The University was number one on Newsweek’s list last September as well. And in 2006, it was ranked first on The Advocate’s list of best schools for LGBT students.

Rising College senior and Chair of the Lambda Alliance Corinne Rich wrote in an email that she is “absolutely thrilled” to see Penn top the list again, citing Penn’s nature as a “relatively progressive, forward-thinking institution” as a pivotal reason for the success the school has had in ensuring a comfortable atmosphere for its LGBT students.

Newsweek compiles its list by drawing from rankings of LGBT-friendly schools published by The Advocate and and combining them with measures of academic strength such as selectivity and average SAT and ACT scores.

Newsweek also ranked Penn among the top 25 schools in six other lists, including first among most diverse schools and second among most desirable large schools.

Rich wrote that the reason Penn makes the gay-friendly ranking year after year is mainly because of the dedicated community members who “never stop working to improve life for LGBT staff, faculty and students on this campus.”

“We are fortunate enough to be at an institution that has fostered an environment of tolerance and respect for and between the diverse communities on campus,” she wrote.

LGBT Center Director Bob Schoenberg was also pleased with the Newsweek ranking.

Having worked at the LGBT Center for 29 years, he said that “it’s always very gratifying and exciting to get a positive ranking and high regards.”

Increasing numbers of self-identified LGBT students admitted to the University may contribute to these regards. According to Schoenberg, there were more LGBT and allied students admitted for the Class of 2015 compared to the Class of 2014.

Furthermore, Schoenberg said this was the second year that Penn used a flagging system to identify these students during the admissions process.

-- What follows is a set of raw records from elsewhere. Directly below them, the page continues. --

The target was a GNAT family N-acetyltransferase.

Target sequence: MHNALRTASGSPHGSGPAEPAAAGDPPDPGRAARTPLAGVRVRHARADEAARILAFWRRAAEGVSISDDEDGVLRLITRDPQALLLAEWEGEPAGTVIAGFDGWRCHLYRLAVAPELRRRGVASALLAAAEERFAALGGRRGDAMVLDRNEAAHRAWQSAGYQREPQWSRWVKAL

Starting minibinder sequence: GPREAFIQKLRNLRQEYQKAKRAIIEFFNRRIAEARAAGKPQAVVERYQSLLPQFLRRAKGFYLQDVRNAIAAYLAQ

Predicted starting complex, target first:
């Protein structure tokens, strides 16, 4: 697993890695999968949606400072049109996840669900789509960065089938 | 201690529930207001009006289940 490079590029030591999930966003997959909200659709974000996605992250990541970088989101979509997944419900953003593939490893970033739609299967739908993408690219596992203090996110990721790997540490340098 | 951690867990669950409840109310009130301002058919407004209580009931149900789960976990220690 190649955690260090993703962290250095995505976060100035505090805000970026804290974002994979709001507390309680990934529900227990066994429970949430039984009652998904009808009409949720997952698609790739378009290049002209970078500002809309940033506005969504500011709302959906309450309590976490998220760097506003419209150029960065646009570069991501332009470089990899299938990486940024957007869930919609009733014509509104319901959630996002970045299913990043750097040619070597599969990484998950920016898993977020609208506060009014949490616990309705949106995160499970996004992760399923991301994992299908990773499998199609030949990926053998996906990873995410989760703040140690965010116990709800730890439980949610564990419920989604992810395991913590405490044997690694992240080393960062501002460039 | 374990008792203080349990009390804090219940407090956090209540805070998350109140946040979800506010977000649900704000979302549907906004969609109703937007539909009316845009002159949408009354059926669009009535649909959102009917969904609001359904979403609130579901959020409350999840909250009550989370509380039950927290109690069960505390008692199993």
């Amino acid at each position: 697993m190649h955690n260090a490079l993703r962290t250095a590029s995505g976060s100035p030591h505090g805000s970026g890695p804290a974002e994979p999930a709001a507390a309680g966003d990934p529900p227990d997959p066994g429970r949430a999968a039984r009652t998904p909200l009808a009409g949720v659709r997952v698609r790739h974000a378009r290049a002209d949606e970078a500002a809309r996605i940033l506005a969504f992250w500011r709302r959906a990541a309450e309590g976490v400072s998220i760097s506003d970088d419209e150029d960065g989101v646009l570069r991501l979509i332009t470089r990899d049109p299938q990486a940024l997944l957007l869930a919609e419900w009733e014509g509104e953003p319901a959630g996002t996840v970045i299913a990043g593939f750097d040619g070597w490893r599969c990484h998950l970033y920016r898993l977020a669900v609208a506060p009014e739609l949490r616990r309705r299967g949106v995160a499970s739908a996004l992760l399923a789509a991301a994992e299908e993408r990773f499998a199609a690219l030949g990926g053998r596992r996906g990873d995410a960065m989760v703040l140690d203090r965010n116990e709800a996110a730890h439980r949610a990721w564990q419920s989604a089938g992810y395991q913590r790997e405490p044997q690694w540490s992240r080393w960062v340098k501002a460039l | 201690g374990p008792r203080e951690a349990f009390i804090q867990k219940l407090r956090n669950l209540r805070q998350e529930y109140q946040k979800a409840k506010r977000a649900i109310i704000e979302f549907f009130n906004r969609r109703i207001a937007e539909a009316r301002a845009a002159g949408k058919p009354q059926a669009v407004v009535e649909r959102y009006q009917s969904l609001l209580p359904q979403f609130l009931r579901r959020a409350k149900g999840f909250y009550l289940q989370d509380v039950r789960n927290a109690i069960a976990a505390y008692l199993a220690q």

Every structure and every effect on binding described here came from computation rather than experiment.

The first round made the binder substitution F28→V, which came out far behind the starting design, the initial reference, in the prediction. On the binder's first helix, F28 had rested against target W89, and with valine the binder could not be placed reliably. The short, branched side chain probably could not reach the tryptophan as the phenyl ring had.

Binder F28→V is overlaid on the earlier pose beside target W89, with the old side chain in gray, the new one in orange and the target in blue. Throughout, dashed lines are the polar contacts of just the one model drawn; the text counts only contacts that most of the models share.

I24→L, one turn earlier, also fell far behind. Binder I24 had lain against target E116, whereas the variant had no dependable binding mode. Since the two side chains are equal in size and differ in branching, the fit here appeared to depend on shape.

LGBT students are identified based on what they write in their application essays and list as their extracurricular activities. Unlike ethnicity and gender, which can be identified by responses in a check-box, sexual orientation and gender identity can only be recognized if applicants choose to self-identify as LGBT within another section of the application.

Only two programs at Penn — the Penn Law School and the Wharton MBA program — provide optional questions for applicants to identify their sexual orientation and gender identity, according to Schoenberg.

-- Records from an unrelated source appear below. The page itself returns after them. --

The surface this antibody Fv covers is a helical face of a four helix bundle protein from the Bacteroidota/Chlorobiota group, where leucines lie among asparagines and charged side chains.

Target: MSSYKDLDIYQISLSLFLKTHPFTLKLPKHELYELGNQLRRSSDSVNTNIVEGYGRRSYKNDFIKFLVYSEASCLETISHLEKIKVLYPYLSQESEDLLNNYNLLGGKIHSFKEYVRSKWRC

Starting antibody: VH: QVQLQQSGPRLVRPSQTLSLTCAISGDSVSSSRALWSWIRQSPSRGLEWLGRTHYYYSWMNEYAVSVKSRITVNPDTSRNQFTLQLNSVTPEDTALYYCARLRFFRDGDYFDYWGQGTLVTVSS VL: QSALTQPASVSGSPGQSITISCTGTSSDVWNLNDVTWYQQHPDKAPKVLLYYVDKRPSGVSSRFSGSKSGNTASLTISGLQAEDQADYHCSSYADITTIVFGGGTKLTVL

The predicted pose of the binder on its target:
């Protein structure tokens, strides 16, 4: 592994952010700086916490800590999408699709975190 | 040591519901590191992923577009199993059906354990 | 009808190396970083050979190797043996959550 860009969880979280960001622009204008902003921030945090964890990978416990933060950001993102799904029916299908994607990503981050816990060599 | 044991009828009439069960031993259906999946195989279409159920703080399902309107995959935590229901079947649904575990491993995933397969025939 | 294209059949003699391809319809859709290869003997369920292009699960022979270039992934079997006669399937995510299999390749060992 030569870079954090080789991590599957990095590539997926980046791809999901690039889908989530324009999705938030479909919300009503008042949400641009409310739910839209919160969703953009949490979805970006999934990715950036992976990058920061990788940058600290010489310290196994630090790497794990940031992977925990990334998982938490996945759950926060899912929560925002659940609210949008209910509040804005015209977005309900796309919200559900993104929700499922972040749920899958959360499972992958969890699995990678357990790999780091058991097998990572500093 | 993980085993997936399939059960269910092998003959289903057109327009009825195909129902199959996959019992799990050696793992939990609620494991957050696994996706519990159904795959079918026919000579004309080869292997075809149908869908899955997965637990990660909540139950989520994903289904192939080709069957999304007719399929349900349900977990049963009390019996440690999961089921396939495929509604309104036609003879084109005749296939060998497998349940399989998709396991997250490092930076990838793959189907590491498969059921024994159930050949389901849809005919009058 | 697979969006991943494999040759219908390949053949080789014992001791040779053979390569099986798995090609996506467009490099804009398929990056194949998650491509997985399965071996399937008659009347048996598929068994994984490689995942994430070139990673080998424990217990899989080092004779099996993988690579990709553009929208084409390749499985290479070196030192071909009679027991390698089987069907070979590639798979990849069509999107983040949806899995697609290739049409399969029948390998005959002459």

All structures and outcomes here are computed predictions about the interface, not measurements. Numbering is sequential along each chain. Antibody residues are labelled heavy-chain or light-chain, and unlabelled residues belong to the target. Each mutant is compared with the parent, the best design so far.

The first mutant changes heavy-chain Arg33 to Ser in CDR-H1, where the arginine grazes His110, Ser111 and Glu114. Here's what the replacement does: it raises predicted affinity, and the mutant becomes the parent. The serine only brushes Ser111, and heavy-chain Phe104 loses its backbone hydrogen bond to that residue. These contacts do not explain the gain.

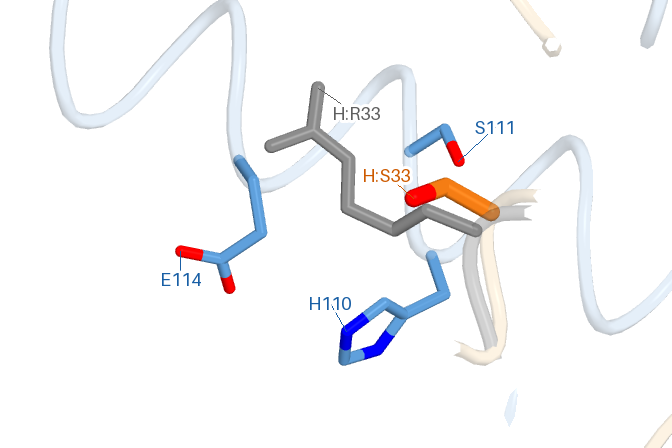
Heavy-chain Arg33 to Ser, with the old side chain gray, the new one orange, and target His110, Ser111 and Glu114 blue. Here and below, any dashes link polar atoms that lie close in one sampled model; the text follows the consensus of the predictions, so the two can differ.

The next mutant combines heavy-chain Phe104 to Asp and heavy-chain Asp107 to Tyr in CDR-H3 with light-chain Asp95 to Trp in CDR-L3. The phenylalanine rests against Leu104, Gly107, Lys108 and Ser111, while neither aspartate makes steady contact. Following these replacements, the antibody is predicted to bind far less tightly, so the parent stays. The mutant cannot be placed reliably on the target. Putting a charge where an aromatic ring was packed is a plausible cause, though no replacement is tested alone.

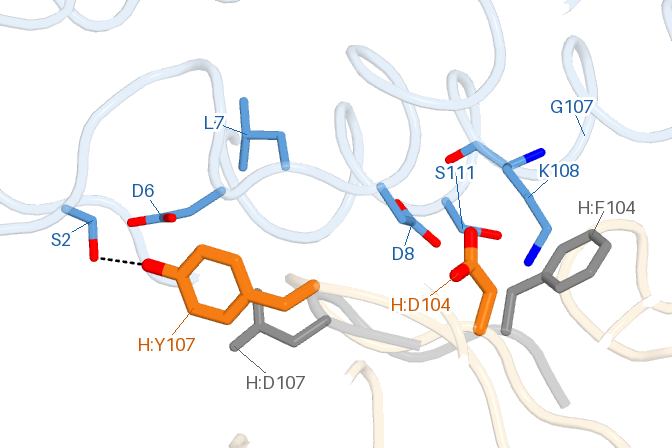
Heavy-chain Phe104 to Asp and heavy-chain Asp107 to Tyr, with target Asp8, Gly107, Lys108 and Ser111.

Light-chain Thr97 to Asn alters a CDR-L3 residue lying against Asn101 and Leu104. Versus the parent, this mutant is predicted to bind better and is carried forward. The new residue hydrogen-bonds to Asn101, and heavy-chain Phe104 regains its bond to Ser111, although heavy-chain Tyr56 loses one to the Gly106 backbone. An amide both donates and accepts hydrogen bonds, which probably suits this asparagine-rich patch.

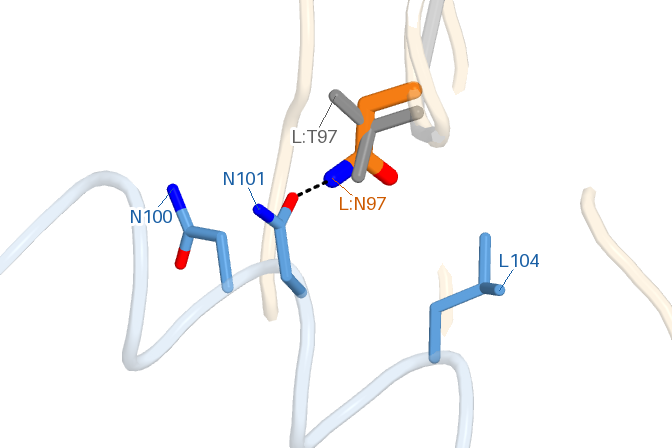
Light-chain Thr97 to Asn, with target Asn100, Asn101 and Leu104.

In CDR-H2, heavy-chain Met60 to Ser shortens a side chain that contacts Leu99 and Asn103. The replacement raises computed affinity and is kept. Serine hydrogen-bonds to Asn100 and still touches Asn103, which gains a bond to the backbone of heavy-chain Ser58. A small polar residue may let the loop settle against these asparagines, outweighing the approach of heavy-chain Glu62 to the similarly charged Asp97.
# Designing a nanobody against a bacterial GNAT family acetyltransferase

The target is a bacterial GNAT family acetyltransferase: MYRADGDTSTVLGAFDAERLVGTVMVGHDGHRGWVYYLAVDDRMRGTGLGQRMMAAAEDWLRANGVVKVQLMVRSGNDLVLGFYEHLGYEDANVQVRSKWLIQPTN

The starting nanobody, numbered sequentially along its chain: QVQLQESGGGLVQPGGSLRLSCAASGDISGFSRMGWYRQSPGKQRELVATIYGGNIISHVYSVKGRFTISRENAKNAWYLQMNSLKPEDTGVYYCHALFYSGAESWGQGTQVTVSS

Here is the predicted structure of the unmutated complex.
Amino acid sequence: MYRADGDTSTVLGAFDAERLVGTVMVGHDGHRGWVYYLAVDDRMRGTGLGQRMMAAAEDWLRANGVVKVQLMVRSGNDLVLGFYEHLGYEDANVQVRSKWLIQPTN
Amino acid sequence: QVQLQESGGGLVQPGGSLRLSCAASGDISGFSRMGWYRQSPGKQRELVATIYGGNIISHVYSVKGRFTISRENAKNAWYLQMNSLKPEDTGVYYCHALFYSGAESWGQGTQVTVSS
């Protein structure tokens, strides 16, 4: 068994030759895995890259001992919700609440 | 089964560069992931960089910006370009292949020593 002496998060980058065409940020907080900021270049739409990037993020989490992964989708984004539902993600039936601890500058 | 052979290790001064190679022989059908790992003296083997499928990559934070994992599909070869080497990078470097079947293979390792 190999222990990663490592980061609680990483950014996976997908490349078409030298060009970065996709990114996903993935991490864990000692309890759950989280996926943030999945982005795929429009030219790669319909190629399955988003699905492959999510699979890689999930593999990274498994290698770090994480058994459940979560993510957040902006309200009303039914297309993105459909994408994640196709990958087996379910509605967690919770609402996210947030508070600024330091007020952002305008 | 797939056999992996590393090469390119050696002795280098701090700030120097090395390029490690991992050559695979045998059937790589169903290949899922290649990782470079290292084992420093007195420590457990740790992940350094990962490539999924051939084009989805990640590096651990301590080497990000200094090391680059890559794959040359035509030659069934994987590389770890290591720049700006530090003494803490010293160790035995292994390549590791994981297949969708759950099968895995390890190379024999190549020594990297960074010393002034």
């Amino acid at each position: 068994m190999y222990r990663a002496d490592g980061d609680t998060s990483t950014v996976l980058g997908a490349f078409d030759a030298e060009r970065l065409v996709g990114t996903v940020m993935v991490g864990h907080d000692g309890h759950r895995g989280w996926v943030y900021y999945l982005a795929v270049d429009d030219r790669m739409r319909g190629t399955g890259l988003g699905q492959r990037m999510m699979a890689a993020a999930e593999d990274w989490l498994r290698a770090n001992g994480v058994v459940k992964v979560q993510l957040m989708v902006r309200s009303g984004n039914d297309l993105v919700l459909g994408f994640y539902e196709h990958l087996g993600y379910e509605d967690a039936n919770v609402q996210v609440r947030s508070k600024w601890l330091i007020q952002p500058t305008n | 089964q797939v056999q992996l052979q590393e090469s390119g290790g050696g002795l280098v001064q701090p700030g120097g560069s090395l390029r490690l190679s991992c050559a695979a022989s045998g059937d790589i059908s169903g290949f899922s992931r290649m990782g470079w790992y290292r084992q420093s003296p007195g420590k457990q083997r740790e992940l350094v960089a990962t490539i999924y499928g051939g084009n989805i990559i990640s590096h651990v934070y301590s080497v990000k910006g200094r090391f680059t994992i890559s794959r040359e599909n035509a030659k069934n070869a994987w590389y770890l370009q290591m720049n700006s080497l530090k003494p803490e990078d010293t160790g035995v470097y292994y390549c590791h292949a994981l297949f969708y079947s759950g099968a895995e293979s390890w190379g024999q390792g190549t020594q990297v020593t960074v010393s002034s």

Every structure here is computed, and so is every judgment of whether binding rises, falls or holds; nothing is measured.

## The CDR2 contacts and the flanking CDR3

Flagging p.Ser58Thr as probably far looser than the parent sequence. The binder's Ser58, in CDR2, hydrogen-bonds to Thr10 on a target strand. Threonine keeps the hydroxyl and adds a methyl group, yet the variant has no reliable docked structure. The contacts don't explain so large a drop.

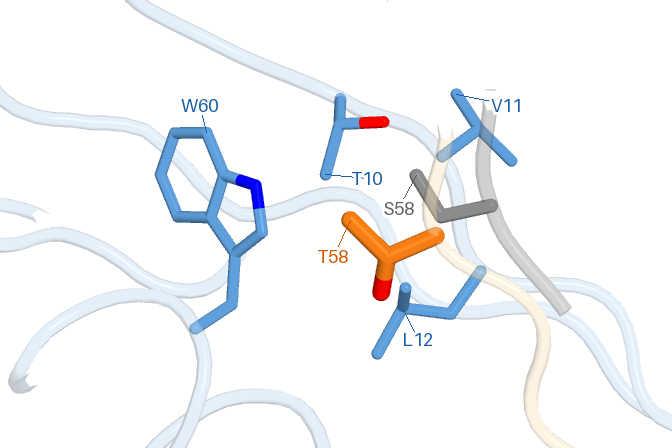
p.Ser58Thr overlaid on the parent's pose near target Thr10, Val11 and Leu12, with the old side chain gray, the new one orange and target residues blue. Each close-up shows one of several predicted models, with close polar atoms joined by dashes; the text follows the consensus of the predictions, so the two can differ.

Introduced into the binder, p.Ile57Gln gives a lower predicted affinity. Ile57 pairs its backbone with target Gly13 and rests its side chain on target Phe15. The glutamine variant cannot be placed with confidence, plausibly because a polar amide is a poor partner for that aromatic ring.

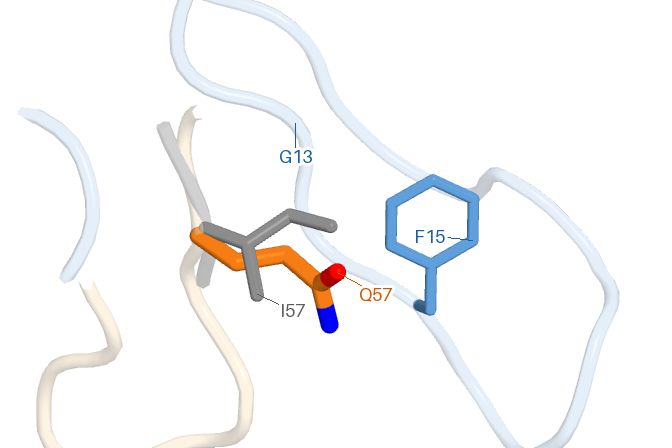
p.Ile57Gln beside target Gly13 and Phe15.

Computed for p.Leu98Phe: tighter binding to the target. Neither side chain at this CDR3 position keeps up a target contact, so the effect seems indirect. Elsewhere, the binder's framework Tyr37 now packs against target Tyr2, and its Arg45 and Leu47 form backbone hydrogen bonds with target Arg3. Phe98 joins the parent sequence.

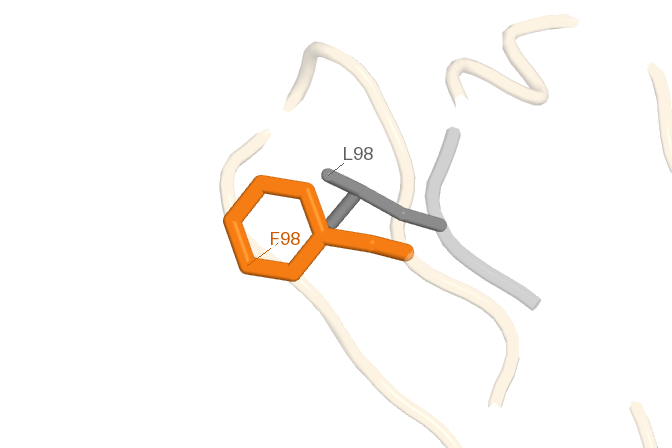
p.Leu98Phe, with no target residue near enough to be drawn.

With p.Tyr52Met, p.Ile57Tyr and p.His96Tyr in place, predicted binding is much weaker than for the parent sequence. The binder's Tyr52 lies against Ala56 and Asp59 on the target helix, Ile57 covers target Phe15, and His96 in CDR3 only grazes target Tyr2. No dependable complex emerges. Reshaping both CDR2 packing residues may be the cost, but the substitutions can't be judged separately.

LGBT students who are flagged do not gain an advantage over their peers in the admissions process, Schoenberg said. “No preferential treatment is given to the students in the admission process,” he said. “Penn values diversity of all kind.”

Rather, if any of these students are admitted to Penn, they will subsequently have the opportunity to receive help from Schoenberg and members of the Lambda Alliance to become more acclimated to campus life.

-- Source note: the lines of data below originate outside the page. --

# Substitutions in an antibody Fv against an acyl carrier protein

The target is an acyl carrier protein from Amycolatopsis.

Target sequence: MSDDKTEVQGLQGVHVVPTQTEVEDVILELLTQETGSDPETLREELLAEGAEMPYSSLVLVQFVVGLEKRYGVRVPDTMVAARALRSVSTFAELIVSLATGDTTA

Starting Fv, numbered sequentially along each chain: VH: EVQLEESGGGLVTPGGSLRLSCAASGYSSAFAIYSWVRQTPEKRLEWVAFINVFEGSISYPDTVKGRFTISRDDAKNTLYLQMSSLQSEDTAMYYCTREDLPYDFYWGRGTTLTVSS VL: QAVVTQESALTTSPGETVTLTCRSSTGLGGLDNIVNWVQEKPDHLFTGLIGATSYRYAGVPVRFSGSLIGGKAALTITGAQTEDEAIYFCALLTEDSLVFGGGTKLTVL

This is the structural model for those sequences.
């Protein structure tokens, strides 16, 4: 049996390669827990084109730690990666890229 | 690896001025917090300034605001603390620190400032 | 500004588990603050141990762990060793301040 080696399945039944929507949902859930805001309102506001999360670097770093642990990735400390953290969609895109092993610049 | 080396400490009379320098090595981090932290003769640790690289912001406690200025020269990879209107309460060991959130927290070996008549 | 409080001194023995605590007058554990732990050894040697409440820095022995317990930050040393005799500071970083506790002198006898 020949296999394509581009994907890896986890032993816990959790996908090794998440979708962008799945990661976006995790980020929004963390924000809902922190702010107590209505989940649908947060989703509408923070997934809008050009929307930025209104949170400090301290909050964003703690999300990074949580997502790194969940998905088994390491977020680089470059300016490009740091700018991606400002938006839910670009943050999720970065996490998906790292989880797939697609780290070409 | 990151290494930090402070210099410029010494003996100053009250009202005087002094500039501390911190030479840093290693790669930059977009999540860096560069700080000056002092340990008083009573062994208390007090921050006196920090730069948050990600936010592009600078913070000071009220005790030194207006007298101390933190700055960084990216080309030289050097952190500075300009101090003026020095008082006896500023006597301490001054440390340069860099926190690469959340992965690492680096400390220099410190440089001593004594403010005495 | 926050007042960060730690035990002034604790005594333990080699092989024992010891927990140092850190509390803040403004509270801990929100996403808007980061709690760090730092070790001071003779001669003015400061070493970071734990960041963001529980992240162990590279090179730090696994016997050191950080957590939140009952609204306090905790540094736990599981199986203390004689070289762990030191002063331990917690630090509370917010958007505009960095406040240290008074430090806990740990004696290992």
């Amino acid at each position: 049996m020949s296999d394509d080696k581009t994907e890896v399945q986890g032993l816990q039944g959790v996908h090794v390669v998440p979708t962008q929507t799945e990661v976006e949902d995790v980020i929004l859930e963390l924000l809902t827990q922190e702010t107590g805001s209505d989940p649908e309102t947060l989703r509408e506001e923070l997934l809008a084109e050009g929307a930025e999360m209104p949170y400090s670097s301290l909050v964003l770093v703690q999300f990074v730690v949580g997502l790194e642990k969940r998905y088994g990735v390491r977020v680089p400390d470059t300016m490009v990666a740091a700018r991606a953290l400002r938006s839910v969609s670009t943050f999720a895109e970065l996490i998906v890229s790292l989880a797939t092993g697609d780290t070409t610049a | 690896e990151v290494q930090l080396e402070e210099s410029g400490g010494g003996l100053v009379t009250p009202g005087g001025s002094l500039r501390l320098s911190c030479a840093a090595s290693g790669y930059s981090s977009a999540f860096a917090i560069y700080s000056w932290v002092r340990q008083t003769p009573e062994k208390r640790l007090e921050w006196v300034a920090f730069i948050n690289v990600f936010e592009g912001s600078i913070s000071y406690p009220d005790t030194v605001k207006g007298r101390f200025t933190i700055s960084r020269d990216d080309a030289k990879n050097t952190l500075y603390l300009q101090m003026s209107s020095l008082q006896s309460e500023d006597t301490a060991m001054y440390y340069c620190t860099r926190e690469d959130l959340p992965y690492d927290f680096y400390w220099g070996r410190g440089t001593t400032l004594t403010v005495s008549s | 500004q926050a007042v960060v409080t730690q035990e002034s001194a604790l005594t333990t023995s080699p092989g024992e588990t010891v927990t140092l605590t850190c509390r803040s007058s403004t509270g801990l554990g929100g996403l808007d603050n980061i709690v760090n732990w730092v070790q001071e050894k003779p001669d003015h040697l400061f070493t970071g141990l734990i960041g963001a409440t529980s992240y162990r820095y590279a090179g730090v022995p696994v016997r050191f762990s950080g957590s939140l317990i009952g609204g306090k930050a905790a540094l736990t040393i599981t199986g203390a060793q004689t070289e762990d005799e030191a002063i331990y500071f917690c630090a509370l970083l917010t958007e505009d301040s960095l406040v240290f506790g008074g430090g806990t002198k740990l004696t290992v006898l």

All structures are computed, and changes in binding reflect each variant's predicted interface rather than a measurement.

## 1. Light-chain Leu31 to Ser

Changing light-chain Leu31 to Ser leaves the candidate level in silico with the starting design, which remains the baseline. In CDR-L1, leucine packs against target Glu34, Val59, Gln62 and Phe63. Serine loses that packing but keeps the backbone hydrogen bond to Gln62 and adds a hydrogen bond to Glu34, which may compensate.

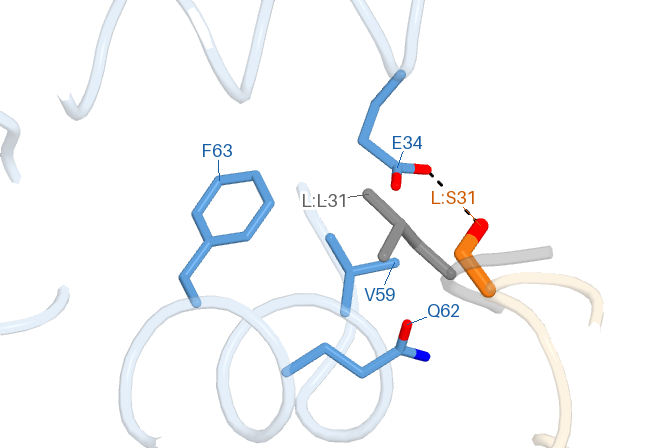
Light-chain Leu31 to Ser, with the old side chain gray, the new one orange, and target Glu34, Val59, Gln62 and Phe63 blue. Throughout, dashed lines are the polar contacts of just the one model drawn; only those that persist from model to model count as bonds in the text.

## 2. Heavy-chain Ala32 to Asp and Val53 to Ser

Lambda Law, an LGBT-interest organization at Penn Law, also provides mentorship to newly admitted students.

C.J. Wahl, president of Lambda Law and rising second-year Penn Law student, said his organization is “very engaged in the [admissions] process” when it comes to attracting prospective LGBT students to apply and enroll at the Law School.

He said that Lambda Law reaches out to these students on Penn Law preview weekends, taking them out to dinners and answering questions.

“There is a very LGBT-accepting environment at Penn Law,” he said.